Séjour pour soins • Un droit fragilisé
Suspicion à toutes les étapes de la procédure d’accès au séjour pour les étrangers gravement malades. Dans un nouveau rapport publié aujourd’hui, le Défenseur des droits pointe l’aggravation des difficultés d’accès à ce droit censé protéger les personnes malades, résidentes en France, qui n’ont pas accès aux soins dans leur pays d’origine. Il souligne la « baisse drastique des avis médicaux favorables » depuis que cette procédure est pilotée par l’Office français de l’immigration et de l’intégration (Ofii).

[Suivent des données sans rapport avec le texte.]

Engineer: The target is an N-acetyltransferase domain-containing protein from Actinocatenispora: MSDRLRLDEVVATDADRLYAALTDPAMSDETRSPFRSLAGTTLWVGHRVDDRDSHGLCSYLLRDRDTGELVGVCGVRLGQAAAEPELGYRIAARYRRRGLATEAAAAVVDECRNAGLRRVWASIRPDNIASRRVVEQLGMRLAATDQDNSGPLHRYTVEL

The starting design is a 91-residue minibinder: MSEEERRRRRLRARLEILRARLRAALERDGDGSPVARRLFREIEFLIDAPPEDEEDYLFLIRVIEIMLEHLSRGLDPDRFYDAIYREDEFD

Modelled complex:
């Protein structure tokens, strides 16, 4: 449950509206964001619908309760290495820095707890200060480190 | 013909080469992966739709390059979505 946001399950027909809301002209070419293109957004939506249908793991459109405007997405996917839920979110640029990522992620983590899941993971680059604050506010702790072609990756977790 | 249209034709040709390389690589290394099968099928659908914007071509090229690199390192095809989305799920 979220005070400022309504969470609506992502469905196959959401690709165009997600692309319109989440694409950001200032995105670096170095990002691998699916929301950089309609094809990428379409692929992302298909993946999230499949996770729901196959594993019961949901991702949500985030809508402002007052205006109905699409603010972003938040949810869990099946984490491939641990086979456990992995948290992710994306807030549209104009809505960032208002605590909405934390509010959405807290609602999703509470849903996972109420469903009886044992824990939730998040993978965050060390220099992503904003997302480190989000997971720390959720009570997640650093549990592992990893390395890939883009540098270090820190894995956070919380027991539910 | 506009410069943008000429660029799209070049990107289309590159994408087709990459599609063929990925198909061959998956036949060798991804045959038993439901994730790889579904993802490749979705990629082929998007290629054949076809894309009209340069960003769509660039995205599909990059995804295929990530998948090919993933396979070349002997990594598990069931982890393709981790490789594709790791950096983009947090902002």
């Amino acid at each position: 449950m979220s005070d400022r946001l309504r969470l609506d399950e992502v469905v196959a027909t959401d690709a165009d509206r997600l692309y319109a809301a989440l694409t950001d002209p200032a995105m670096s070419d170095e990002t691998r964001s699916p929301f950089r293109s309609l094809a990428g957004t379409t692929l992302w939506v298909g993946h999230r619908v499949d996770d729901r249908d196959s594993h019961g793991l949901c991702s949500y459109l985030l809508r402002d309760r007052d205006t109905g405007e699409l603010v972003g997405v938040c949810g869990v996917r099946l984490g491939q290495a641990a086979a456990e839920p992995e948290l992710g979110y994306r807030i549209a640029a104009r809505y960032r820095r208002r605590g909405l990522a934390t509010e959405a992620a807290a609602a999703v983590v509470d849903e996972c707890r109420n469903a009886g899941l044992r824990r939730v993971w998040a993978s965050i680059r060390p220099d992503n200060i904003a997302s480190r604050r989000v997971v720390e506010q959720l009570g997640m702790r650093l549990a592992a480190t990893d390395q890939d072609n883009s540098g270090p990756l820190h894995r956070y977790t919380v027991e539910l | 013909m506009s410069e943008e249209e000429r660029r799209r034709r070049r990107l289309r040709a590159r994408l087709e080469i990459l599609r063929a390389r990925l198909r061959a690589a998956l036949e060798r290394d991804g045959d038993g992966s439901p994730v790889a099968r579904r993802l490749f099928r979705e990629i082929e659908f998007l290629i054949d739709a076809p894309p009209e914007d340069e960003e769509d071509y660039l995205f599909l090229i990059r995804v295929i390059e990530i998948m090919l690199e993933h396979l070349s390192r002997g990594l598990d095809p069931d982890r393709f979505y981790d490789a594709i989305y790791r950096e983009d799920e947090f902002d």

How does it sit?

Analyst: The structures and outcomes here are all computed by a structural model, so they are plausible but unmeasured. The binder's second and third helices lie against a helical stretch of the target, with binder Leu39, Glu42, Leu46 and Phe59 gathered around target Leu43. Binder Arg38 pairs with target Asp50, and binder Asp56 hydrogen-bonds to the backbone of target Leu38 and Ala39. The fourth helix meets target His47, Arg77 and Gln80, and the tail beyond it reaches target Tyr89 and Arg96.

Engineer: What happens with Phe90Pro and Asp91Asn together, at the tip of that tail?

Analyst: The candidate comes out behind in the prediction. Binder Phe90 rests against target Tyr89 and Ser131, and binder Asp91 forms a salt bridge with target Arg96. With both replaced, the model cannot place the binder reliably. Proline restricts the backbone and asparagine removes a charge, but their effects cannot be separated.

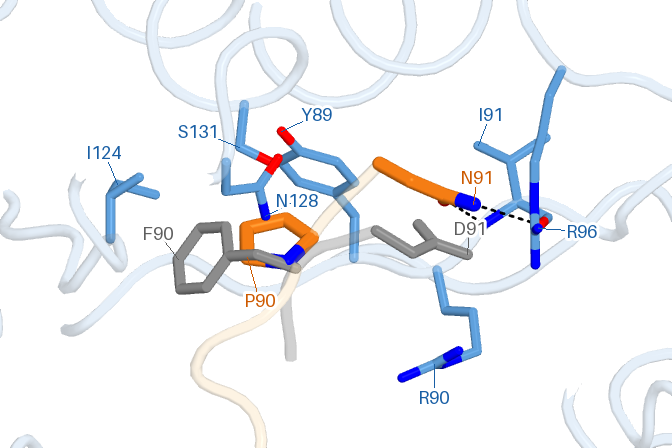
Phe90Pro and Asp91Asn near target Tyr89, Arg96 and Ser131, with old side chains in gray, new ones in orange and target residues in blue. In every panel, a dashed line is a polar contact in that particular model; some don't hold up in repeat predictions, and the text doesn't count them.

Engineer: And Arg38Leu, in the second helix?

Jusqu’en 2016, le droit au séjour pour raisons médicales s’appuyait sur des avis rendus par les médecins des agences régionales de santé. La loi sur l’immigration de 2016 a basculé la procédure sous la tutelle du ministère de l’Intérieur ; désormais les avis médicaux sont rendus par les médecins de l’Ofii. Et ils sont sévères : en 2017, selon les chiffres de l’Ofii, 200 personnes porteuses du VIH ont reçu un avis défavorable au maintien sur le territoire, parmi elles des personnes originaires de pays les plus pauvres du monde.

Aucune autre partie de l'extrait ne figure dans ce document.